First, let us examine the orbits in velocity space. That is, we plot the velocity vectors in a $(v_x, v_y)$-coordinate system. From $(10)$, it follows that the velocity vectors must lie on a circle that is offset in the $v_y$-direction. The plots below show the orbits for ellipses and hyperbolae, both in ordinary coordinate space and in velocity space.
There's a certain irony here: ancient philosophers were convinced that the planets were manifestations of the divine and had to move across the heavens on perfect circles; when observations showed that they didn't, people desperately tried to remedy the situation by adding epicycles, which over time became a mess. It turns out that they had been looking in the wrong place: if they had been able to map out the planets' velocities, they would've found their divine circles!

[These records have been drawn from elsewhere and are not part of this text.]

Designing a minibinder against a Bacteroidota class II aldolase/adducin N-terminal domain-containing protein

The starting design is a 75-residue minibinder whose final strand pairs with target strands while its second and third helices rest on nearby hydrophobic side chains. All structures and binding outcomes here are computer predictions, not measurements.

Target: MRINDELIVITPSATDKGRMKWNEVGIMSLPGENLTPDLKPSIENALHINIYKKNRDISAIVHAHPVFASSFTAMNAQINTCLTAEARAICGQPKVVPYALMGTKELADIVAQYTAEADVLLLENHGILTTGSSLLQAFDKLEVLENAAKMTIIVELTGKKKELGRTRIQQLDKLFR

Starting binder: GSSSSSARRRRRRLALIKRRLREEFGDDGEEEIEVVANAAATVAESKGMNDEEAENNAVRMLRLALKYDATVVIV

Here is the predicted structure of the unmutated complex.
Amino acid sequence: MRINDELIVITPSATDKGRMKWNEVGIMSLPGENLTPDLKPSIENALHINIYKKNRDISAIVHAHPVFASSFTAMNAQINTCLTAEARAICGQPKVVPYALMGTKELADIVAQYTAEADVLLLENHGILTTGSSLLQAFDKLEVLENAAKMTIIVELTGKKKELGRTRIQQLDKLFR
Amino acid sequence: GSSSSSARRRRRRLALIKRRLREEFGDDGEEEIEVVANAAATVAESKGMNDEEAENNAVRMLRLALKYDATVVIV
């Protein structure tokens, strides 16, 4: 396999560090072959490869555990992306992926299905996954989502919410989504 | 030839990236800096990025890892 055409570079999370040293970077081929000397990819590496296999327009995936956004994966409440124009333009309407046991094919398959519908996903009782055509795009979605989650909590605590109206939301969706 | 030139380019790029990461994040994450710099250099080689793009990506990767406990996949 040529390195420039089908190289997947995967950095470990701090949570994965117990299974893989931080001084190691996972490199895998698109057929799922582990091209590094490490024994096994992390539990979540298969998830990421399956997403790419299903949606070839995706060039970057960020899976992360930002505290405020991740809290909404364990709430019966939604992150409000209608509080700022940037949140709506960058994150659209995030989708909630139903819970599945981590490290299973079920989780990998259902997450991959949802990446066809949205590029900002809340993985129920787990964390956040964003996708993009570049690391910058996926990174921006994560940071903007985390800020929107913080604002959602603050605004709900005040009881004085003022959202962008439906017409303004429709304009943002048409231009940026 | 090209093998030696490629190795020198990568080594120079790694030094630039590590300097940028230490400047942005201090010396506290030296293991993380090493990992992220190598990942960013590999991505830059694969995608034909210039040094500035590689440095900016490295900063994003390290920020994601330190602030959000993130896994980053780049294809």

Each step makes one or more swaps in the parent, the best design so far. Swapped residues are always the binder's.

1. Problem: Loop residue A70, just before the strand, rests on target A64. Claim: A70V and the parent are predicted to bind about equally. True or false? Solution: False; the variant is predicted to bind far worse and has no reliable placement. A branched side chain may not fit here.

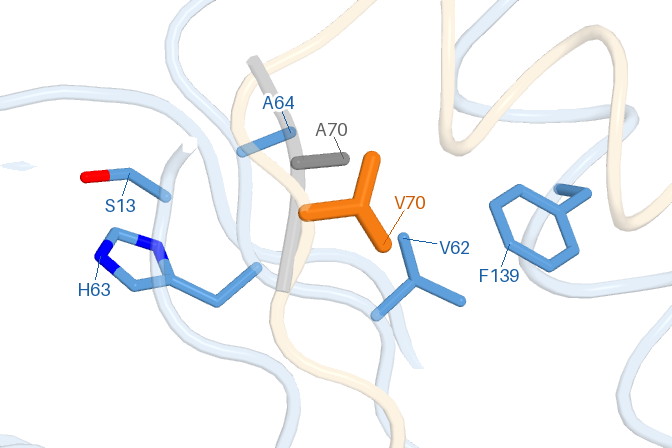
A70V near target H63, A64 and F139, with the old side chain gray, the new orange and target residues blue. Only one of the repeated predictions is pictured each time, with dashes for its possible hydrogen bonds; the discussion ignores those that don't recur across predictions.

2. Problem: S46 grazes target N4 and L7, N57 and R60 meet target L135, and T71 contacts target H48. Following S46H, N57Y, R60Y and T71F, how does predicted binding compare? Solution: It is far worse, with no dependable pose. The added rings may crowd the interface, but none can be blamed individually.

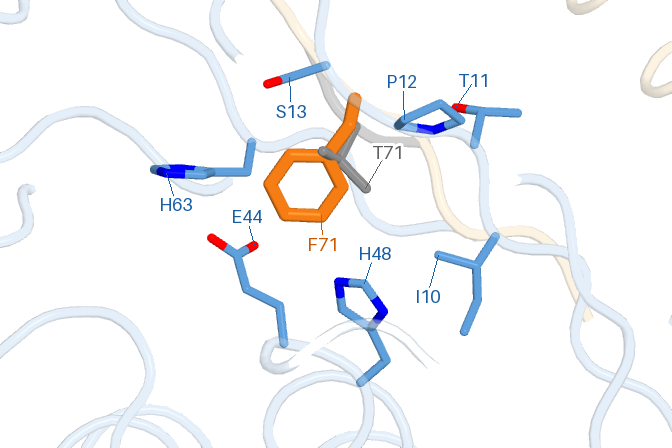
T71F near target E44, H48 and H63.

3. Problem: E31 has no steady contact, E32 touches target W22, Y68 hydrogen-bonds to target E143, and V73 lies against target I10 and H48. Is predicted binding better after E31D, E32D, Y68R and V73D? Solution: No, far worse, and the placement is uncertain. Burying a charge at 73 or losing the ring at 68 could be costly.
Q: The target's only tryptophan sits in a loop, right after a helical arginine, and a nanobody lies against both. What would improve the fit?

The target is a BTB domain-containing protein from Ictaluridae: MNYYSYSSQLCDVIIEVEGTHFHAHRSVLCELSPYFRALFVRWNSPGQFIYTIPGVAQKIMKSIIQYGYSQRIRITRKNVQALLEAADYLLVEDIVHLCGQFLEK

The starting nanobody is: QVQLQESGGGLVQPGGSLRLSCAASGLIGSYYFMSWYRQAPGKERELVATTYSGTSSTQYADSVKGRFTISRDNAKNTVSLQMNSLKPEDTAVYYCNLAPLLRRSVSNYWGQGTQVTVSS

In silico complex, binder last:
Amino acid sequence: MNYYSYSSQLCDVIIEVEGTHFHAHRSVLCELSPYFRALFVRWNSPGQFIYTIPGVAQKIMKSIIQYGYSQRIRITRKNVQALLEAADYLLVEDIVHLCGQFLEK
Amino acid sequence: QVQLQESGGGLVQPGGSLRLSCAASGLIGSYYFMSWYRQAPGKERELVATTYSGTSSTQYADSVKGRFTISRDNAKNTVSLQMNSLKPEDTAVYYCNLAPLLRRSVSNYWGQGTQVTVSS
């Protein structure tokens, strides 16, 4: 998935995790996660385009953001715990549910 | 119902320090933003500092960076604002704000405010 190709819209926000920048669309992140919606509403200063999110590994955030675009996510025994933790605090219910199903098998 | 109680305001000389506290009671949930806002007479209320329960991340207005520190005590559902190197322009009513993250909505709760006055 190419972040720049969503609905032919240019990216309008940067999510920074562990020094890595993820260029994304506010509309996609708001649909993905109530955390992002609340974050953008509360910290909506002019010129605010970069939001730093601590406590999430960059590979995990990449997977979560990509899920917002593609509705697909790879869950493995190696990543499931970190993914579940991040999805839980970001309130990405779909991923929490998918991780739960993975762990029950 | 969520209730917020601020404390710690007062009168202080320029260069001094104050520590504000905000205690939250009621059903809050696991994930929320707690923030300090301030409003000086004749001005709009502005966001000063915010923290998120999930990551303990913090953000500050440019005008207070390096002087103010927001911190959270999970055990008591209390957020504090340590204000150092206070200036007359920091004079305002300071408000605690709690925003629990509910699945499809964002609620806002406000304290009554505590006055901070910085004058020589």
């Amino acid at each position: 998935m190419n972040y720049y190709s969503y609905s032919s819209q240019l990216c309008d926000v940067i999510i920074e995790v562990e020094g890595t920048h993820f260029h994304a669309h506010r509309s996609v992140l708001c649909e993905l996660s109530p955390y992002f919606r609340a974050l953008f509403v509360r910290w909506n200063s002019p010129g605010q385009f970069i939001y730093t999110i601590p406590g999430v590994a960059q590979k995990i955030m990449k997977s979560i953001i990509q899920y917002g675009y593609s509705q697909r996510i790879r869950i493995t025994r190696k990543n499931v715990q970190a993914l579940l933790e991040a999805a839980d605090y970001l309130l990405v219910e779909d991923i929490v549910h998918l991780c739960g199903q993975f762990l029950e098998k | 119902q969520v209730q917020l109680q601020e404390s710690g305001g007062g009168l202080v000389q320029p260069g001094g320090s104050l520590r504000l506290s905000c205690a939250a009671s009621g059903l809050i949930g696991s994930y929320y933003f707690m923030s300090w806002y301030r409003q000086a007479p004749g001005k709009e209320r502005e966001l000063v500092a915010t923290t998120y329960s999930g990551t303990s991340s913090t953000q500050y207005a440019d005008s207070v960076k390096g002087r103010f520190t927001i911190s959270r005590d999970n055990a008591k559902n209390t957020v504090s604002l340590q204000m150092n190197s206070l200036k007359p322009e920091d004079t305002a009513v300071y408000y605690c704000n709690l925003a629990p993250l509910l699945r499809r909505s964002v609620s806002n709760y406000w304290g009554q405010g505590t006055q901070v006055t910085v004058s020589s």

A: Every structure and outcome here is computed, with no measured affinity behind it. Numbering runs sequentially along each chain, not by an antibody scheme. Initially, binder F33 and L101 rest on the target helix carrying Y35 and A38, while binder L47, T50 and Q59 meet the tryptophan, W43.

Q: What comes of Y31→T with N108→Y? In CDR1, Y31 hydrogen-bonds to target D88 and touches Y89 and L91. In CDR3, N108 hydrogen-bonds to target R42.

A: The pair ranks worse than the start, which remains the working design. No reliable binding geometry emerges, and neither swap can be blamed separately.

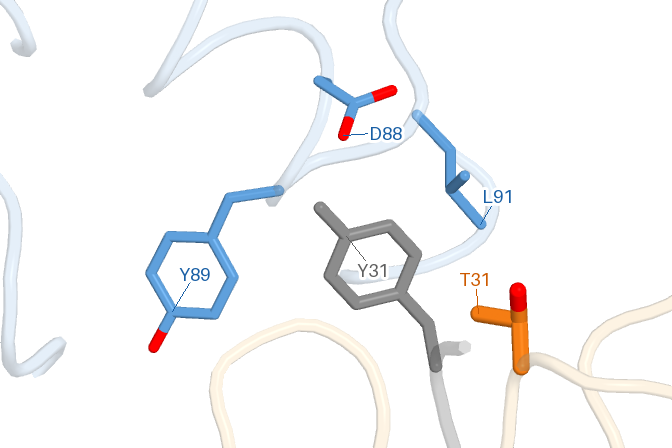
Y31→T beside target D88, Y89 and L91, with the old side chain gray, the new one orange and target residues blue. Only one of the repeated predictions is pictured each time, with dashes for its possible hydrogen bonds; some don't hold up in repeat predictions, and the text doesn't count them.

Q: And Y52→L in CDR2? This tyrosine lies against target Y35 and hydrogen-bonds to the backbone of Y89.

The crucial difference between elliptical orbits and hyperbolic orbits is that in the former case the origin of the $(v_x, v_y)$-coordinates $O$ lies inside the circle ($v_\varepsilon < v_\text{c}$), and in the latter case outside ($v_\varepsilon > v_\text{c}$). Also note that for hyperbolic orbits the velocities don't sweep out a full circle, but a circle segment between $\theta_{\pm\infty}$ (the purple arc on the velocity diagrams).
On to the proof. First, we rotate the velocity diagram clockwise $90^\circ$, so that it looks like the figure below:
Take a point $A$ on the circle. The line $OA$ intersects the circle in a second point $B$. Then, we draw a line through $CB$. Finally we draw a line through $O$ parallel to $CA$. This will intersect the line through $CB$ in a point $P$. The triangle $ABC$ is isosceles. Since $AB$, $BC$, $CA$ are parallel to $OB$, $BP$, $PO$ respectively, the triangle $OBP$ is also isosceles.
Therefore $|OP|$ = $|BP|$, and $|CP|-|OP| = |CP|-|BP| = |CB| = k/h$, which is constant, for every point $A$. This means that $P$ traces out a hyperbola with foci $O$ and $C$.
Furthermore, the line $PQ$ perpendicular to $OA$ bisects the angle $\widehat{OPB}$. For every other point $P'\neq P$ on $PQ$, we get $|CP'| - |OP'| < |CB| + |BP'| - |OP'| = |CB|$. So the line through $PQ$ only intersects the hyperbola in one point, $P$, and is therefore a tangent line to the hyperbola.
But since we rotated our velocity diagram $90^\circ$, the corresponding velocity vector is now perpendicular to $OA$ and parallel to $PQ$, and thus also tangent to the hyperbola. And because the velocity vectors are tangent to the orbit, it follows that the orbit is also a hyperbola. QED.